**Exercise objective**
There are pictures in the records below; leave them out and set down exactly the lines from the one holding "N55Y overlaid on" through the one holding "N102E with target Arg40, Phe43 and Glu98.".

#### Information supplied ####

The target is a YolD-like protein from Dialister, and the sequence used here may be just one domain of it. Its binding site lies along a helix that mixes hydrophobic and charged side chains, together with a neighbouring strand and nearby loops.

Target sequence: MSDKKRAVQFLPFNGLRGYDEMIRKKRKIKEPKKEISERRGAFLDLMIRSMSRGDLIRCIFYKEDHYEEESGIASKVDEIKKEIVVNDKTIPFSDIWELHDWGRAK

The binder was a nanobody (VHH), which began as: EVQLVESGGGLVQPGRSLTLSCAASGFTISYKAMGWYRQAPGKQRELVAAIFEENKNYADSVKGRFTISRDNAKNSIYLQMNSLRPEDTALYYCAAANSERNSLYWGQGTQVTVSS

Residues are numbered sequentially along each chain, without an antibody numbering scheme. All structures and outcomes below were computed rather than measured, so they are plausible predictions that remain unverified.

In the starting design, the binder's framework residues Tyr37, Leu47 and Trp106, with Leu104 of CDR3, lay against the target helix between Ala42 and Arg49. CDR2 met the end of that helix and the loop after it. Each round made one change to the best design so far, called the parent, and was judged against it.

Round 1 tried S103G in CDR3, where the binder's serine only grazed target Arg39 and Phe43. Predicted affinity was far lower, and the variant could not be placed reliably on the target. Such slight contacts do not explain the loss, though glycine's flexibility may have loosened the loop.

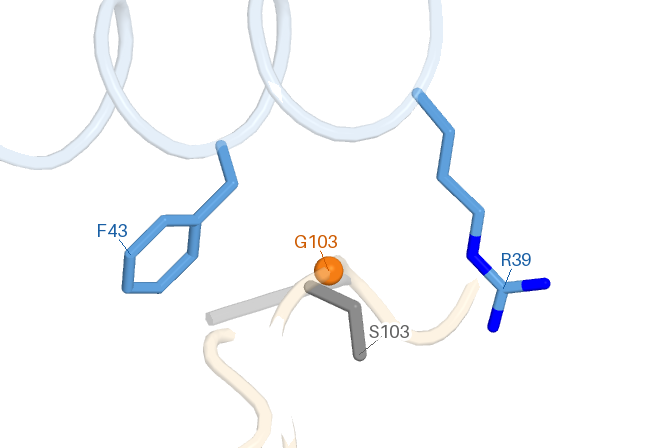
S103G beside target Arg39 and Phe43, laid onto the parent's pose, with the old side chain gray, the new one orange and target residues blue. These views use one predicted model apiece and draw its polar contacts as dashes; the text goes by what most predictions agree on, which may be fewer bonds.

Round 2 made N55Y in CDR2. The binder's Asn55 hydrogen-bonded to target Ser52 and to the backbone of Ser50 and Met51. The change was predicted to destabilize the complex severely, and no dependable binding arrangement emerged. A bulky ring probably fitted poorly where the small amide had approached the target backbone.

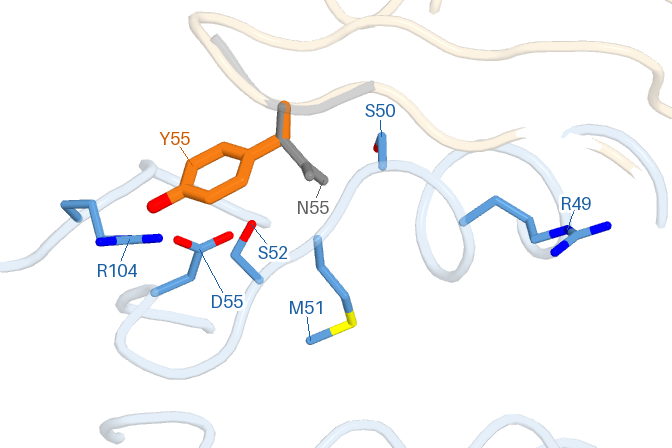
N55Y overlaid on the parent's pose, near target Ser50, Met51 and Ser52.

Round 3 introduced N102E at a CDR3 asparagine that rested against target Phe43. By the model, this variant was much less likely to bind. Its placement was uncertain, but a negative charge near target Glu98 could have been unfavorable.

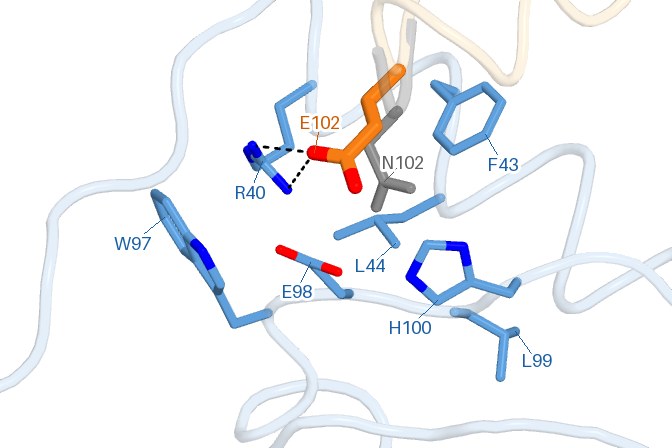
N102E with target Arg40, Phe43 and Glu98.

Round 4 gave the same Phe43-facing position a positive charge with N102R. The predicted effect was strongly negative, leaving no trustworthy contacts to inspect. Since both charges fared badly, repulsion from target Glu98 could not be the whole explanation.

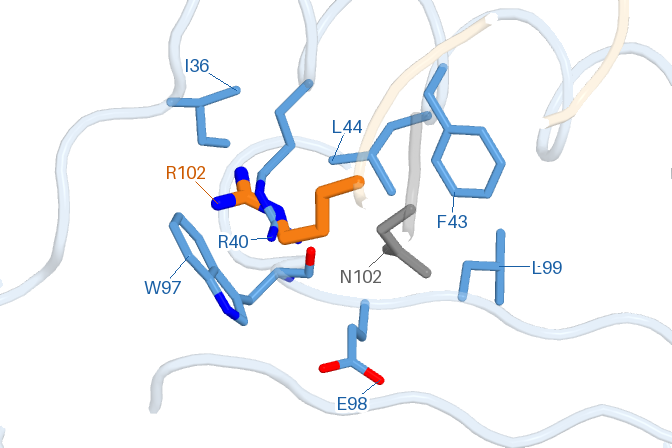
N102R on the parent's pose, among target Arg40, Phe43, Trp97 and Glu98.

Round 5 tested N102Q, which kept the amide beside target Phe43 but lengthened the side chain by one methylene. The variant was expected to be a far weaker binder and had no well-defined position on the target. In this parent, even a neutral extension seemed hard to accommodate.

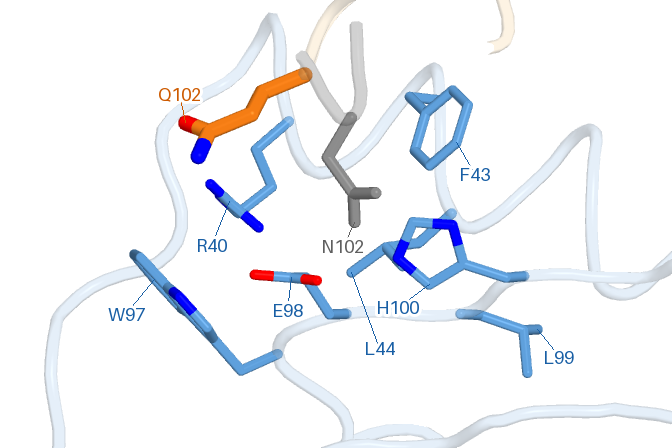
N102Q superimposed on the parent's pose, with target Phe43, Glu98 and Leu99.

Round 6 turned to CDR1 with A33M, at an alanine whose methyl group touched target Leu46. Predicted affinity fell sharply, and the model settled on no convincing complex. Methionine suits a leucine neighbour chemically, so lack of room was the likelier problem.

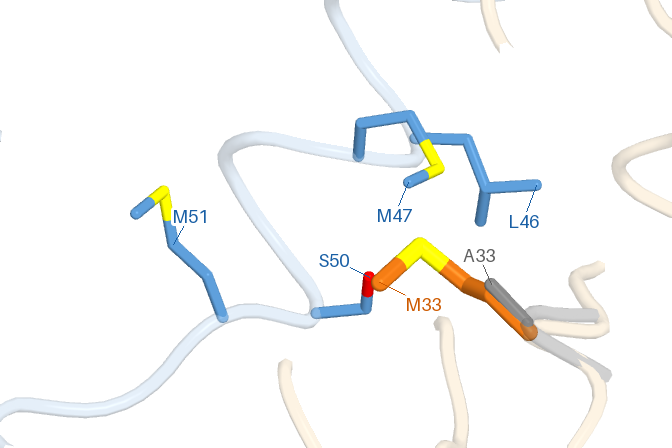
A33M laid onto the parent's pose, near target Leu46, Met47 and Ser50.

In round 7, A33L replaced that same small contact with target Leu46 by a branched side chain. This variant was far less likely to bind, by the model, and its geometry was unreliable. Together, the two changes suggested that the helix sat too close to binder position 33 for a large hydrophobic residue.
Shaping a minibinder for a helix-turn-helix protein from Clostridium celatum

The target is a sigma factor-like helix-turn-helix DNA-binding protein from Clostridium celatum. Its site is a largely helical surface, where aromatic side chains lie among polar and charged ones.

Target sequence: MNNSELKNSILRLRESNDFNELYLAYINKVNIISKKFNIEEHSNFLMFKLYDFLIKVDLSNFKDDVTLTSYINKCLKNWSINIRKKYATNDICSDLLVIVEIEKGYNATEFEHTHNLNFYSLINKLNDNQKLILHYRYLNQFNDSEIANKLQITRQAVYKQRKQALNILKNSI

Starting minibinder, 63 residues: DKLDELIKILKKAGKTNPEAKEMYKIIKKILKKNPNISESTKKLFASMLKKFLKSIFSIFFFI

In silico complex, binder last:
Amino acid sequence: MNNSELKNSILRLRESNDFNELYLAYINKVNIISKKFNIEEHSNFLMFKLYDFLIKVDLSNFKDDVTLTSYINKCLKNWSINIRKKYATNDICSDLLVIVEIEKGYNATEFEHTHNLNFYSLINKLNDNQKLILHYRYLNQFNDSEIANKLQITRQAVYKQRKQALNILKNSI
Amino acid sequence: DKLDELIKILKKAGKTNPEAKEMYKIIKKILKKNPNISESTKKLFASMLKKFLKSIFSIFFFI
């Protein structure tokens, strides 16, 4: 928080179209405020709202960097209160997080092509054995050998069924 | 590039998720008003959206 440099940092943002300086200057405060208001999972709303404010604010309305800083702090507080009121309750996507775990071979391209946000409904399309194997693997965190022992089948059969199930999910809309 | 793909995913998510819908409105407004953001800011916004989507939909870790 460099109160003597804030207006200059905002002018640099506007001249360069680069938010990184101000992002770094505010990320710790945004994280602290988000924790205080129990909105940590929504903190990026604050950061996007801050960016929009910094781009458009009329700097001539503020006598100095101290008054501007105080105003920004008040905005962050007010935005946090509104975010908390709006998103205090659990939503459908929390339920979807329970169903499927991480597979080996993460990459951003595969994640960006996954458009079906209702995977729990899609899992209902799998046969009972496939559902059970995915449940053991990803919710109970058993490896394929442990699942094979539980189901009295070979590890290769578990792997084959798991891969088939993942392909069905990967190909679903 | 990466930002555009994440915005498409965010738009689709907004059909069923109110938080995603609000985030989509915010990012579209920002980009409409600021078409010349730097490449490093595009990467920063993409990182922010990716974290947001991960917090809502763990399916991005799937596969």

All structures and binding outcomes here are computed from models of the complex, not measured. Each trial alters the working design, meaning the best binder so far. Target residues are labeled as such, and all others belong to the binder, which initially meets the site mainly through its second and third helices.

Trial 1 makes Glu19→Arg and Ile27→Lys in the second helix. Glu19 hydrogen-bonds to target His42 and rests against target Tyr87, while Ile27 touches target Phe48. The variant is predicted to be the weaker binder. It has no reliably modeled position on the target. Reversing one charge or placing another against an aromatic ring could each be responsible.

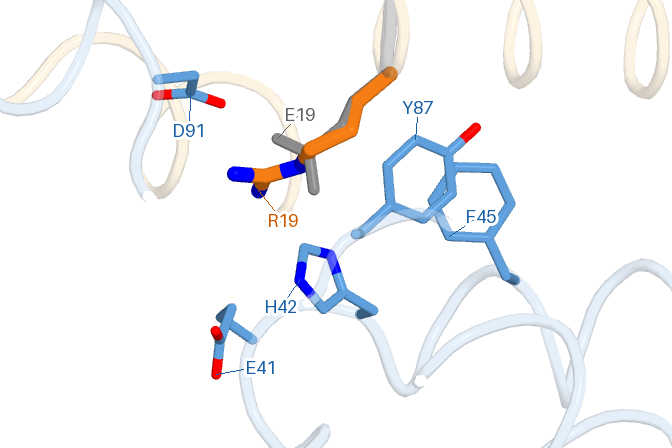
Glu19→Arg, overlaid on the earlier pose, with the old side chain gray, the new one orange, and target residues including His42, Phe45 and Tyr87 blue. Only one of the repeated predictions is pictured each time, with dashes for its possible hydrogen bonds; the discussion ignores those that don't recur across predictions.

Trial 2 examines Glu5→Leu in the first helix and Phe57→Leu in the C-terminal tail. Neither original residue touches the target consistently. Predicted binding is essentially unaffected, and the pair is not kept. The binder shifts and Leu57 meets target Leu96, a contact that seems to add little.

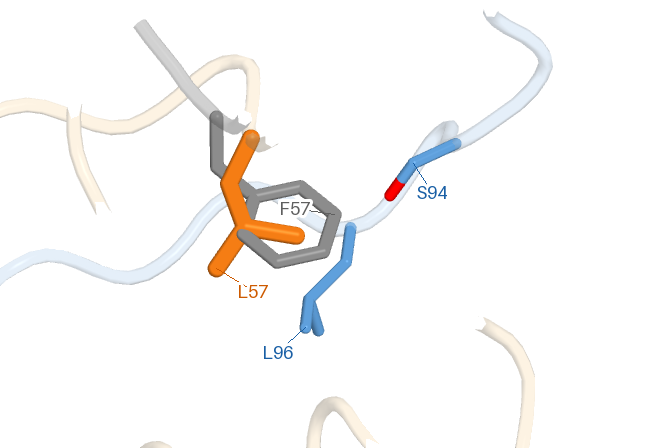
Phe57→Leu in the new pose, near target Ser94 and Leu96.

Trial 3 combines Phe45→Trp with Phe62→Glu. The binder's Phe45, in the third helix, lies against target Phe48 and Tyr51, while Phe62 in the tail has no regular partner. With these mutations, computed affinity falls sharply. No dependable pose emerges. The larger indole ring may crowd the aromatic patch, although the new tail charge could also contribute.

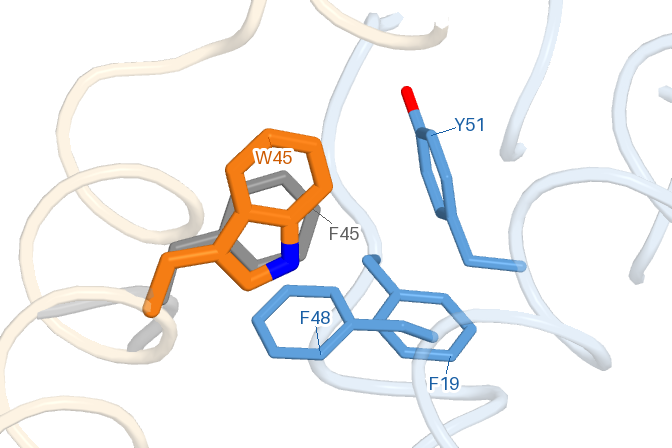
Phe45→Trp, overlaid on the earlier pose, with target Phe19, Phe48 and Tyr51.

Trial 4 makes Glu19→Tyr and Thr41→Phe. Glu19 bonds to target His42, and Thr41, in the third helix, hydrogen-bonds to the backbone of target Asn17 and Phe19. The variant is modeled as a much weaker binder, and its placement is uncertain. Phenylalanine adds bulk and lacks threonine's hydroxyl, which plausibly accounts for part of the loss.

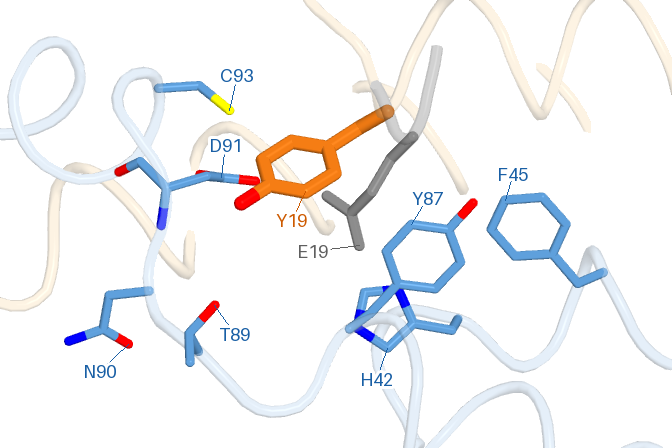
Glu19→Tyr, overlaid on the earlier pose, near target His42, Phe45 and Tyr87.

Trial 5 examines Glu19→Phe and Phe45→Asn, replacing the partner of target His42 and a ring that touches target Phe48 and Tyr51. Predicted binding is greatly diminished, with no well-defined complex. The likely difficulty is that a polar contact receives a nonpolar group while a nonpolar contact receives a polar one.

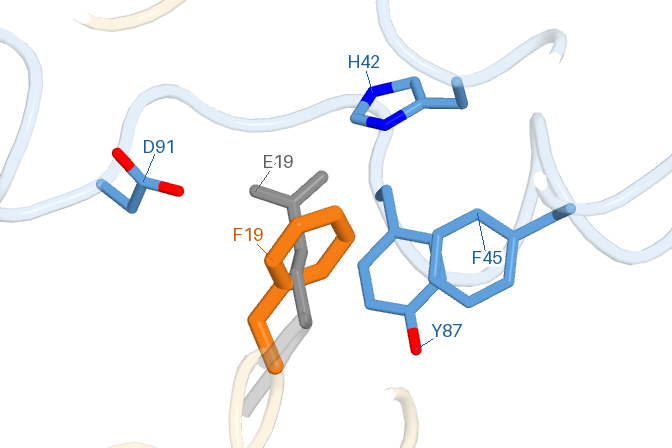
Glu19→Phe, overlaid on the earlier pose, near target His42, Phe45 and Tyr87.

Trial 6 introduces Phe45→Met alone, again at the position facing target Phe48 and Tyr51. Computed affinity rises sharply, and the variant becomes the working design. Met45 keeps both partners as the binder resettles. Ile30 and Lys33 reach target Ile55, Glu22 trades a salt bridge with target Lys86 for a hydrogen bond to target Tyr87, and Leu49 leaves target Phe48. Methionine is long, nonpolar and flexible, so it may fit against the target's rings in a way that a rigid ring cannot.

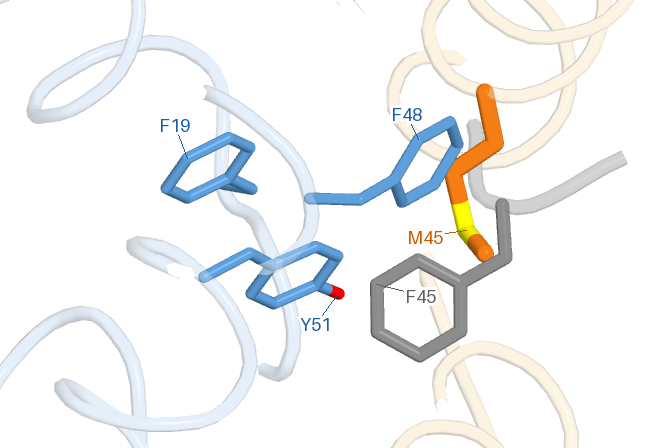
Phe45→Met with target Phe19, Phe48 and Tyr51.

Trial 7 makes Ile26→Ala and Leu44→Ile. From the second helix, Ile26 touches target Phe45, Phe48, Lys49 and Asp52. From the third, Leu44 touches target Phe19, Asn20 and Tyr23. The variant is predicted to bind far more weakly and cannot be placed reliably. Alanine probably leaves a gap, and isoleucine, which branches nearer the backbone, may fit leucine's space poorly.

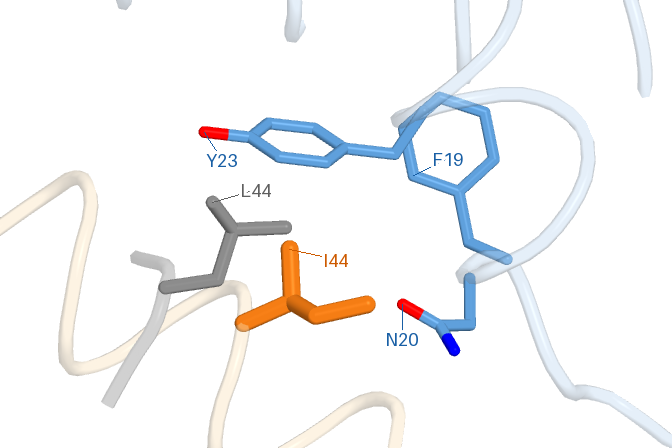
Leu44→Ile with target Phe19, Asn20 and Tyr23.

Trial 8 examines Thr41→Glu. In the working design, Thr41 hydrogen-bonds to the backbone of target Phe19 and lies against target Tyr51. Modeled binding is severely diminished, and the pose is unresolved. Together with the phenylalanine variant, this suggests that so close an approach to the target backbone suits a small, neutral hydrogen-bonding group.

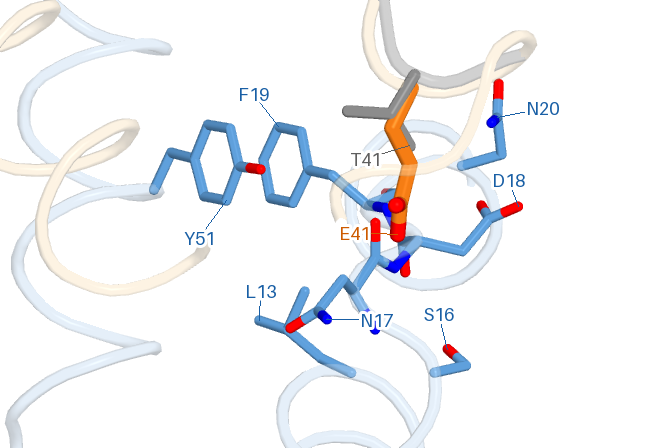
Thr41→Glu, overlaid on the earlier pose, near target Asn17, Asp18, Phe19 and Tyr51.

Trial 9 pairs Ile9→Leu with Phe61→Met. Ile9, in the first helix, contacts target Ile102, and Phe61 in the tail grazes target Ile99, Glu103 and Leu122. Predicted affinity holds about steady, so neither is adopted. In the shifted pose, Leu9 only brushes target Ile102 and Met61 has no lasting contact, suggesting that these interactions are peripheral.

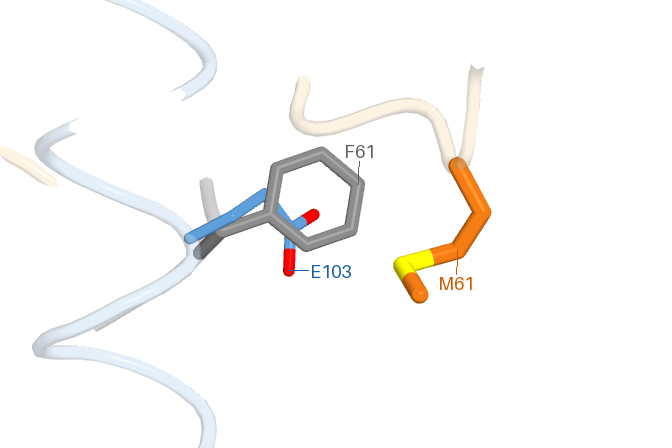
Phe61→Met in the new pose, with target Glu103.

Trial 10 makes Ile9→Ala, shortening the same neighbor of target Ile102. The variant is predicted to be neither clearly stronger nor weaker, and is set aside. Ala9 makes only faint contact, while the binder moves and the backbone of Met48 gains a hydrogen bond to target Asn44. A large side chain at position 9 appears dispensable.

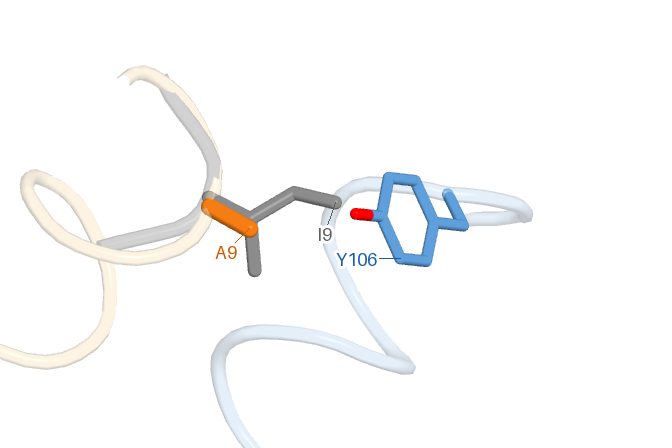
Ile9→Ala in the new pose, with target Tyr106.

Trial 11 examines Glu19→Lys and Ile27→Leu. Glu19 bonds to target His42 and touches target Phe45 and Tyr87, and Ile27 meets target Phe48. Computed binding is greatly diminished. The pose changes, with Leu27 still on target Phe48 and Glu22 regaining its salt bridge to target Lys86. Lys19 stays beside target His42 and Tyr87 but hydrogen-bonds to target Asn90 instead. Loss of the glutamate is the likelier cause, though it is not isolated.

####

**Output for this task**
N55Y overlaid on the parent's pose, near target Ser50, Met51 and Ser52.

Round 3 introduced N102E at a CDR3 asparagine that rested against target Phe43. By the model, this variant was much less likely to bind. Its placement was uncertain, but a negative charge near target Glu98 could have been unfavorable.

N102E with target Arg40, Phe43 and Glu98.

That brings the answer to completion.